Task inputs:

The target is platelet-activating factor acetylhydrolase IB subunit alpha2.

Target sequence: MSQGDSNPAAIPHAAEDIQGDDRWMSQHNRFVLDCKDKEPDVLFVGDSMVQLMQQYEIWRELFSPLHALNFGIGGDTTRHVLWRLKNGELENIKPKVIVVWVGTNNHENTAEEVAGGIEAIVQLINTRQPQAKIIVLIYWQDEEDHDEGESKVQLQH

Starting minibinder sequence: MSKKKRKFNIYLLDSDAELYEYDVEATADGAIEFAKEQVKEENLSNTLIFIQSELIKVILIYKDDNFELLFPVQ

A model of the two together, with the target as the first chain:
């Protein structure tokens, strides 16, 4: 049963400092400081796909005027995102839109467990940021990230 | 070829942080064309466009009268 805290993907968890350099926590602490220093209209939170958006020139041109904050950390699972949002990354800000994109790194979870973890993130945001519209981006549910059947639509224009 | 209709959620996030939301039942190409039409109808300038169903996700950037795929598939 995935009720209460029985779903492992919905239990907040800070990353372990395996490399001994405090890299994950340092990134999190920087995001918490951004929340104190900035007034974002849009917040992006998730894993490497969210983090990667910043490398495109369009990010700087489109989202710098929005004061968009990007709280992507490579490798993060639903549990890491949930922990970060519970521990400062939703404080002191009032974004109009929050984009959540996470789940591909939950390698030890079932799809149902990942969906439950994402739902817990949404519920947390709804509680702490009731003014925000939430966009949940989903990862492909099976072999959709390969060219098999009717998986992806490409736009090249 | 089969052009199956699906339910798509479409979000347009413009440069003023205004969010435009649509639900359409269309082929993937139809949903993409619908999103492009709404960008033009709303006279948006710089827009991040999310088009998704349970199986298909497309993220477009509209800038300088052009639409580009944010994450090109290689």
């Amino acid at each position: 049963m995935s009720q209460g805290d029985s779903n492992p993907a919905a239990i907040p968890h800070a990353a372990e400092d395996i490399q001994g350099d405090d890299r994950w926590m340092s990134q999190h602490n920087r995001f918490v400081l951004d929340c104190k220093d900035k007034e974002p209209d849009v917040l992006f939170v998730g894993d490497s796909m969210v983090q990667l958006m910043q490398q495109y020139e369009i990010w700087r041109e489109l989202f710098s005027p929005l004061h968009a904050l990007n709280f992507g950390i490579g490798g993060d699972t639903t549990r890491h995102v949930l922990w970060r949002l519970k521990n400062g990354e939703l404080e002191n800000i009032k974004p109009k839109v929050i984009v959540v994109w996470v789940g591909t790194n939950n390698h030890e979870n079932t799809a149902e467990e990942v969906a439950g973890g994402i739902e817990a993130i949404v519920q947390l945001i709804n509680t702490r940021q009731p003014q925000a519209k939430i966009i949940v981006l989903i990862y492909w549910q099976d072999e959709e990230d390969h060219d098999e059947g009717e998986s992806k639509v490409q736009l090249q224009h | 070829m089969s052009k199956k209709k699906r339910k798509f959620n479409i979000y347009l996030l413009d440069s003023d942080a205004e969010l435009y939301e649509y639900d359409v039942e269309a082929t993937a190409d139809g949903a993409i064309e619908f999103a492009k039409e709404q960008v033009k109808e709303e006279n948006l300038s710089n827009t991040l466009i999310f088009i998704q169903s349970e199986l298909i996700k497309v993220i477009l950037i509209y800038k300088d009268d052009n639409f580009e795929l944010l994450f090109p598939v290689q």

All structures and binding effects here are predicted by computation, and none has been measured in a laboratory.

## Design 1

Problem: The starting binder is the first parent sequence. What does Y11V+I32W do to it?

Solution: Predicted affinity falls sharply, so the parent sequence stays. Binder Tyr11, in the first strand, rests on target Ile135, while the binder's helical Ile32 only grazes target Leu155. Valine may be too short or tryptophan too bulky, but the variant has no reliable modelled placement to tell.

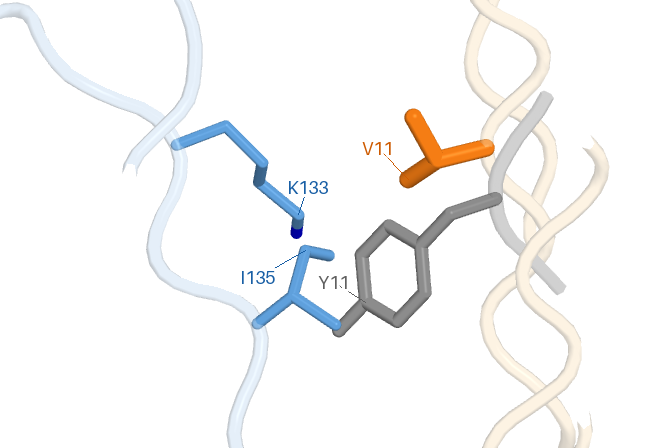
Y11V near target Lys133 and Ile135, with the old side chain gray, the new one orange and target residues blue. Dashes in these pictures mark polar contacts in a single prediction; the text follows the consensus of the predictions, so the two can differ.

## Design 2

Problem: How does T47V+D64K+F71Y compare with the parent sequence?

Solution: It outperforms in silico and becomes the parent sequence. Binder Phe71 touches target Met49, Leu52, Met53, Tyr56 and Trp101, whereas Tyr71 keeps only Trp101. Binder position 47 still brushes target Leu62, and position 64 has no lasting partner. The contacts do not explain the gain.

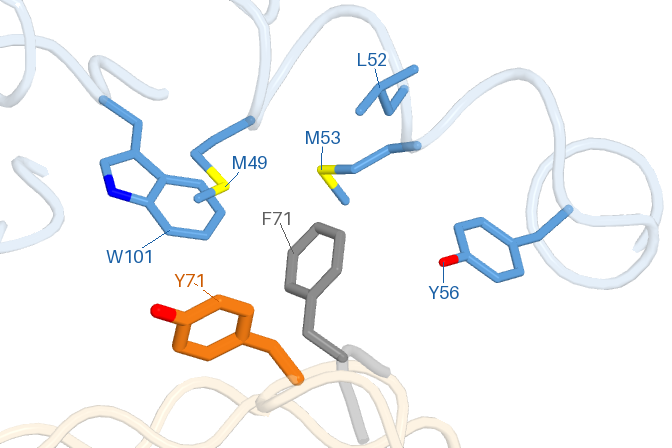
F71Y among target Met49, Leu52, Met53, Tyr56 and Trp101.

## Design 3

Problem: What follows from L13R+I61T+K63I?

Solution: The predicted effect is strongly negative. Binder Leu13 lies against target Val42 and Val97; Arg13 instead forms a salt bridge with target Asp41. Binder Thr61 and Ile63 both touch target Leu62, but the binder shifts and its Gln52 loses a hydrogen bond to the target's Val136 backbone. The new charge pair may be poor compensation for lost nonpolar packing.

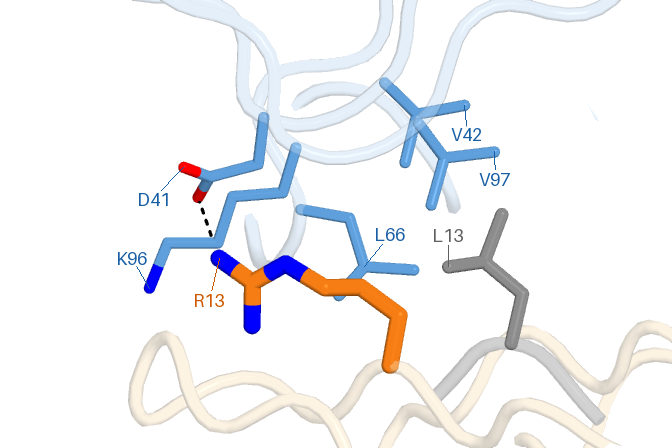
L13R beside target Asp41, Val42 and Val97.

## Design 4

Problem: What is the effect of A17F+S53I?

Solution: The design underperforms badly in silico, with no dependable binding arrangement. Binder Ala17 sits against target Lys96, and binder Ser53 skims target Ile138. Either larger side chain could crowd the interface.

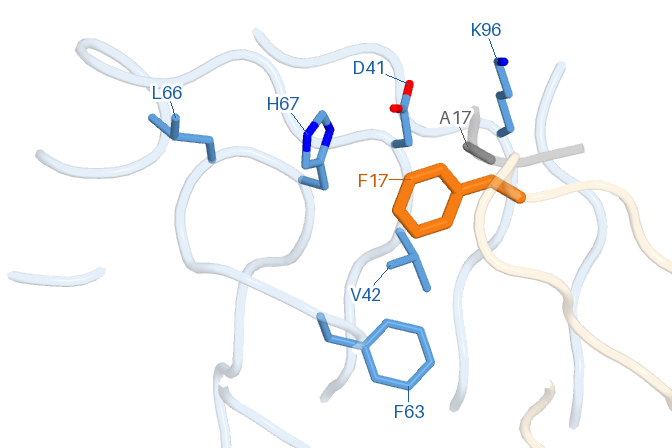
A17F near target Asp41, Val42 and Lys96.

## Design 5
==
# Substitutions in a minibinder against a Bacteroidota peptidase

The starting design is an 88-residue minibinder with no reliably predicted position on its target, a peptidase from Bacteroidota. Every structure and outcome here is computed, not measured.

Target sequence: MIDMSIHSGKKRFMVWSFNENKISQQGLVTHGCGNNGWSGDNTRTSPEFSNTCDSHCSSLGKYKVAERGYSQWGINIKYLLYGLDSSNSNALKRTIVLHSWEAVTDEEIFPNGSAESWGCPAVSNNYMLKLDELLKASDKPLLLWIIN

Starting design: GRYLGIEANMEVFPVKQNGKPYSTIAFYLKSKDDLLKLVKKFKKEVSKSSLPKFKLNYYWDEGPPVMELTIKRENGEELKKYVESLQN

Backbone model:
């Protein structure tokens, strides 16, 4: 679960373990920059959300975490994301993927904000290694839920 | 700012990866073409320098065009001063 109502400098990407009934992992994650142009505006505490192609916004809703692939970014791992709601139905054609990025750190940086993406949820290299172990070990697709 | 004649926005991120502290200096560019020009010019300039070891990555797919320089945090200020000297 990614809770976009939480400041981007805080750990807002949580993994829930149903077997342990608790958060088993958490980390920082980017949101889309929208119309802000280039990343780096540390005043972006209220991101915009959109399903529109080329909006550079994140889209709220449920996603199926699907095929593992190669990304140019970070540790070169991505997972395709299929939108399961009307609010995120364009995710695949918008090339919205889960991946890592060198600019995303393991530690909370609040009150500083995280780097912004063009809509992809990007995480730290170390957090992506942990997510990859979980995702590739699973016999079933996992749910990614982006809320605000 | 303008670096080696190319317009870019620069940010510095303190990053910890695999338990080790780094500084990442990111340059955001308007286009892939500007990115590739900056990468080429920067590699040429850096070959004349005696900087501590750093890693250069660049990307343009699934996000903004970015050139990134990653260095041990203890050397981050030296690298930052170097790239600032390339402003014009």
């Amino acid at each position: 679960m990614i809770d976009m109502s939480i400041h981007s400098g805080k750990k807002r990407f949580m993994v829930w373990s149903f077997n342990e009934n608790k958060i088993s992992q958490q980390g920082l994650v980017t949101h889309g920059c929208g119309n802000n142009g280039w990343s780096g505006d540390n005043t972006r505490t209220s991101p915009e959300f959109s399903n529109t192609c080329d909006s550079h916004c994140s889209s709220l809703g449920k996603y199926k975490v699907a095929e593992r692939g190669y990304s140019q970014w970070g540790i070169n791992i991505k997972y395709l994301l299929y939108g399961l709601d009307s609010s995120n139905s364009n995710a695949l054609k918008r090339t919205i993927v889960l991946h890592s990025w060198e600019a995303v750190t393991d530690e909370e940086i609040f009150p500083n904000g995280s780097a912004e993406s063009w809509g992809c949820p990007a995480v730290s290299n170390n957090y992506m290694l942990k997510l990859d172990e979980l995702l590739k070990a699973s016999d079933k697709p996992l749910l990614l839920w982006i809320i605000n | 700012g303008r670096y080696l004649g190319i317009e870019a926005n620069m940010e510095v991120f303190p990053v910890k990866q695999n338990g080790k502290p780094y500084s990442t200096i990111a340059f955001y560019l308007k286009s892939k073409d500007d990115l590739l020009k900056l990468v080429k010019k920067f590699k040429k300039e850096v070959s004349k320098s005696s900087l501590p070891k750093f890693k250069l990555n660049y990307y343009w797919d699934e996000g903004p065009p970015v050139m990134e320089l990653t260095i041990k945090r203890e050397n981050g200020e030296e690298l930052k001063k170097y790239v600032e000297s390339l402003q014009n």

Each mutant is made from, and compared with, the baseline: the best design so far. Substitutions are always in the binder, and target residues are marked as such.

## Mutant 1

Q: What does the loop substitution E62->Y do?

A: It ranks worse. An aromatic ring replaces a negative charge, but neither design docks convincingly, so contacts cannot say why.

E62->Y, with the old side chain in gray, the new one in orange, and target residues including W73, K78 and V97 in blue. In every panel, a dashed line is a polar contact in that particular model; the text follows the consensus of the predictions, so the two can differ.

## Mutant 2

Work task:
Could you output exactly the lines above, from the line with "Solution: It outperforms" up to and including the line with "## Design 5", and nothing else, skipping the pictures?

Exercise response:
Solution: It outperforms in silico and becomes the parent sequence. Binder Phe71 touches target Met49, Leu52, Met53, Tyr56 and Trp101, whereas Tyr71 keeps only Trp101. Binder position 47 still brushes target Leu62, and position 64 has no lasting partner. The contacts do not explain the gain.

F71Y among target Met49, Leu52, Met53, Tyr56 and Trp101.

## Design 3

Problem: What follows from L13R+I61T+K63I?

Solution: The predicted effect is strongly negative. Binder Leu13 lies against target Val42 and Val97; Arg13 instead forms a salt bridge with target Asp41. Binder Thr61 and Ile63 both touch target Leu62, but the binder shifts and its Gln52 loses a hydrogen bond to the target's Val136 backbone. The new charge pair may be poor compensation for lost nonpolar packing.

L13R beside target Asp41, Val42 and Val97.

## Design 4

Problem: What is the effect of A17F+S53I?

Solution: The design underperforms badly in silico, with no dependable binding arrangement. Binder Ala17 sits against target Lys96, and binder Ser53 skims target Ile138. Either larger side chain could crowd the interface.

A17F near target Asp41, Val42 and Lys96.

## Design 5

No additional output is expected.